The transpiration is regulated by the movements of (a) Subsidiary cells of the leaves (b) Guard cells of the stomata (c) Mesophyll tissue cells (d) Epidermal cells of the leaves

Short answer

The correct answer is (b) Guard cells of the stomata.

Step-by-step solution

Understand the Terminology

Before answering, one has to understand the terms used. Transpiration is the process where water is transferred from the roots to leaves, and evaporates into the atmosphere. Different cells named in the options have a variety of responsibilities in the plant.

Evaluate Each Option

Evaluate every option given, based on the properties and the known functions of the cells named therein. (a) Subsidiary cells - these are specialized cells found in the leaf tissues, but they do not directly regulate transpiration. (c) Mesophyll tissue cells - these are a type of ground tissue that makes up most of the interior of plant leaves and are mainly responsible for photosynthesis. They have no major role in transpiration regulation. (d) Epidermal cells of the leaf - while epidermal cells help form the protective outer layer on the leaf surface, they do not actively regulate transpiration.

Select the Correct Option

By a process of elimination, and by confirming with knowledge of plant cell functions, we see that (b) Guard cells of the stomata regulate the process of transpiration. Stoma are small openings on the leaf surface for gas exchange, and the guard cells control these openings’ size which affects transpiration rate.

Key concepts

Guard Cells

Guard cells play a vital role in the process of transpiration. They are specialized plant cells found on leaves, surrounding the small openings known as stomata. These cells are typically bean-shaped and work in pairs. Their main function is to control the opening and closing of the stomata, which are crucial for the process of transpiration.

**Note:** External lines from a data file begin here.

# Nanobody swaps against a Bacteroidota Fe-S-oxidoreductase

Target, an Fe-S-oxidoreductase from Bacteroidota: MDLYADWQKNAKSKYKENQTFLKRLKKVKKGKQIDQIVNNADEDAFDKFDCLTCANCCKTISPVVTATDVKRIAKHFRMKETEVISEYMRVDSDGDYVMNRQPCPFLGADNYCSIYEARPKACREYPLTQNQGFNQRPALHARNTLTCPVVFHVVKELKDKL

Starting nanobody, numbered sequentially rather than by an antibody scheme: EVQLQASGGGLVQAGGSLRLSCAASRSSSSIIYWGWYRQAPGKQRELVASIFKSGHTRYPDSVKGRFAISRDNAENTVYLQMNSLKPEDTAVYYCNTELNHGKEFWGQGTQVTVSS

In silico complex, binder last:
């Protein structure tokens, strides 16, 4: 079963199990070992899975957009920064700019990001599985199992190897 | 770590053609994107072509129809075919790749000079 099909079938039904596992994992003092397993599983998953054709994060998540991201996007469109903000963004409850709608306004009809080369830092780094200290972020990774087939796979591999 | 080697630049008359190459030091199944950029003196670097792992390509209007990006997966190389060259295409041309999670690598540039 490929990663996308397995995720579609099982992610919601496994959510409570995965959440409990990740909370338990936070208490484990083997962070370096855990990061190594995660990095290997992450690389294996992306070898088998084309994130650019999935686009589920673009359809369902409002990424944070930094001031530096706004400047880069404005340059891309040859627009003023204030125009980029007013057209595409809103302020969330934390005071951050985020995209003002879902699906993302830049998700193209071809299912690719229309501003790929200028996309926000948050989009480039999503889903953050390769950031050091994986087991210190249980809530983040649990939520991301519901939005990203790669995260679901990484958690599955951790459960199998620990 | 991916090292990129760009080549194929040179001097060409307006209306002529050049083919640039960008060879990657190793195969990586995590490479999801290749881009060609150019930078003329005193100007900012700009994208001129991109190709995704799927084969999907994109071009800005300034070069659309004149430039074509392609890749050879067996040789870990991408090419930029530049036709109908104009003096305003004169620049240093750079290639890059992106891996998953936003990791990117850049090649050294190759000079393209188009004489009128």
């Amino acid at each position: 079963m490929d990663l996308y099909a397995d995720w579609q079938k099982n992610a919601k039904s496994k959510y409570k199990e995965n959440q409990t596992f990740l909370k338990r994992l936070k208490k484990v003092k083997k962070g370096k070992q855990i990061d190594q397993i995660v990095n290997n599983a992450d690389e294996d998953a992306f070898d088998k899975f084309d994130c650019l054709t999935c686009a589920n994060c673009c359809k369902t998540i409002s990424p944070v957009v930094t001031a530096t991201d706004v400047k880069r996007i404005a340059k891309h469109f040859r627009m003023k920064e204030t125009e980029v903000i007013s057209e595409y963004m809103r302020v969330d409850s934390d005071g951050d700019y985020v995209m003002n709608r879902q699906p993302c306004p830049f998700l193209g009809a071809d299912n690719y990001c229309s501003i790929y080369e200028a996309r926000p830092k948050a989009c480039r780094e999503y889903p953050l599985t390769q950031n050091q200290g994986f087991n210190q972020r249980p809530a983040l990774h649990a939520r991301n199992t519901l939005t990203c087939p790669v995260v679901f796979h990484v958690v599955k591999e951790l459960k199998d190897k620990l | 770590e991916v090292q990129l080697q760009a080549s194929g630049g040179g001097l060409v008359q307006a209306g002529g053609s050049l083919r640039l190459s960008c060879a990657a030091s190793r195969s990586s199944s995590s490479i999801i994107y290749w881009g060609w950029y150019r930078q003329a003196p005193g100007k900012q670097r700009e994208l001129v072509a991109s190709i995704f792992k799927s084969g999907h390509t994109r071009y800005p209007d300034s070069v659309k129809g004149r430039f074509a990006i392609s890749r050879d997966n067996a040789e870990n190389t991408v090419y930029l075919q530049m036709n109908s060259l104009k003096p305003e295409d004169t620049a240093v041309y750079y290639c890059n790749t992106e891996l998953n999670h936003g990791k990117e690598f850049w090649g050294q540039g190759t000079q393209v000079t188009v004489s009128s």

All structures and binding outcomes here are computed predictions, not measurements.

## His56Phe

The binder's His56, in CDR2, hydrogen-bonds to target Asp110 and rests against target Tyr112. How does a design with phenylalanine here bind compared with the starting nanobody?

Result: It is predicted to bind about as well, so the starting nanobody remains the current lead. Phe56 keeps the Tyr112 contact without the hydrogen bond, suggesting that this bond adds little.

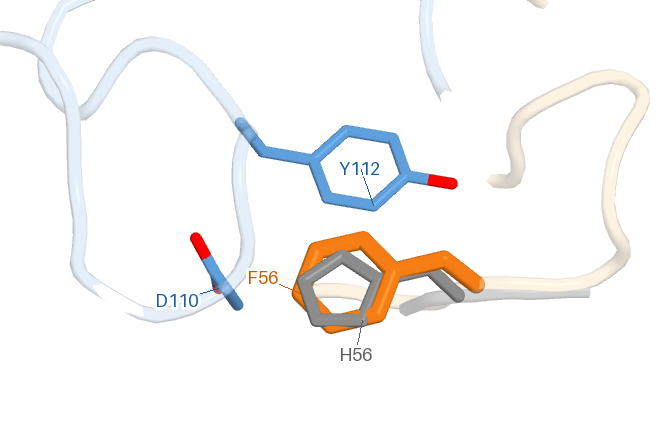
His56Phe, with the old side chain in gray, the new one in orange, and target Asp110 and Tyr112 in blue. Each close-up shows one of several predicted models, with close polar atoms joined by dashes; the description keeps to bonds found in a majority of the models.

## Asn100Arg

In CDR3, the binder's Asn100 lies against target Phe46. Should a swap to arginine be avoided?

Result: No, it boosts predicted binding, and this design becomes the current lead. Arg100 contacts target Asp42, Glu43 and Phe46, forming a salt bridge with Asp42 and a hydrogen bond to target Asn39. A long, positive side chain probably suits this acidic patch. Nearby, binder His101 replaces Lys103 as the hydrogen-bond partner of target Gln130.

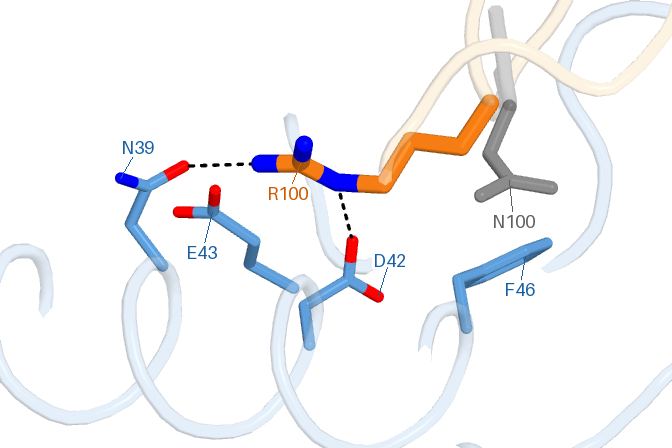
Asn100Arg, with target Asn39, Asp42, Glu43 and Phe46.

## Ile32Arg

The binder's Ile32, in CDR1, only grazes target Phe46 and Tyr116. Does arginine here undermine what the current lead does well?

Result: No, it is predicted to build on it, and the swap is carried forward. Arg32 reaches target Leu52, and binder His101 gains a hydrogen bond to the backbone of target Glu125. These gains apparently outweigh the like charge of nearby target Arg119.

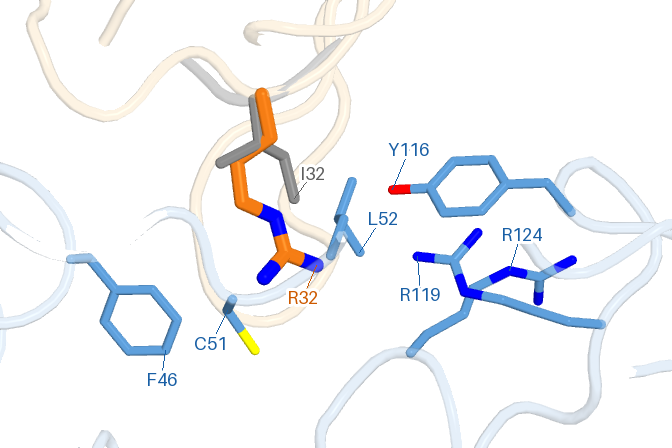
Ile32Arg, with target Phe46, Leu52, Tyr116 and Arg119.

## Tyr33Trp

Transpiration involves the movement of water from the plant's roots, traveling upward through the stem and reaching the leaves where it evaporates into the atmosphere. This movement also helps in nutrient transport within the plant. The guard cells regulate this by altering the stomatal size.

• When the plant has ample water, guard cells take up water and become turgid, causing the stomata to open, which increases transpiration.
• Conversely, during water scarcity, guard cells lose water and become flaccid, thereby closing the stomata and reducing water loss.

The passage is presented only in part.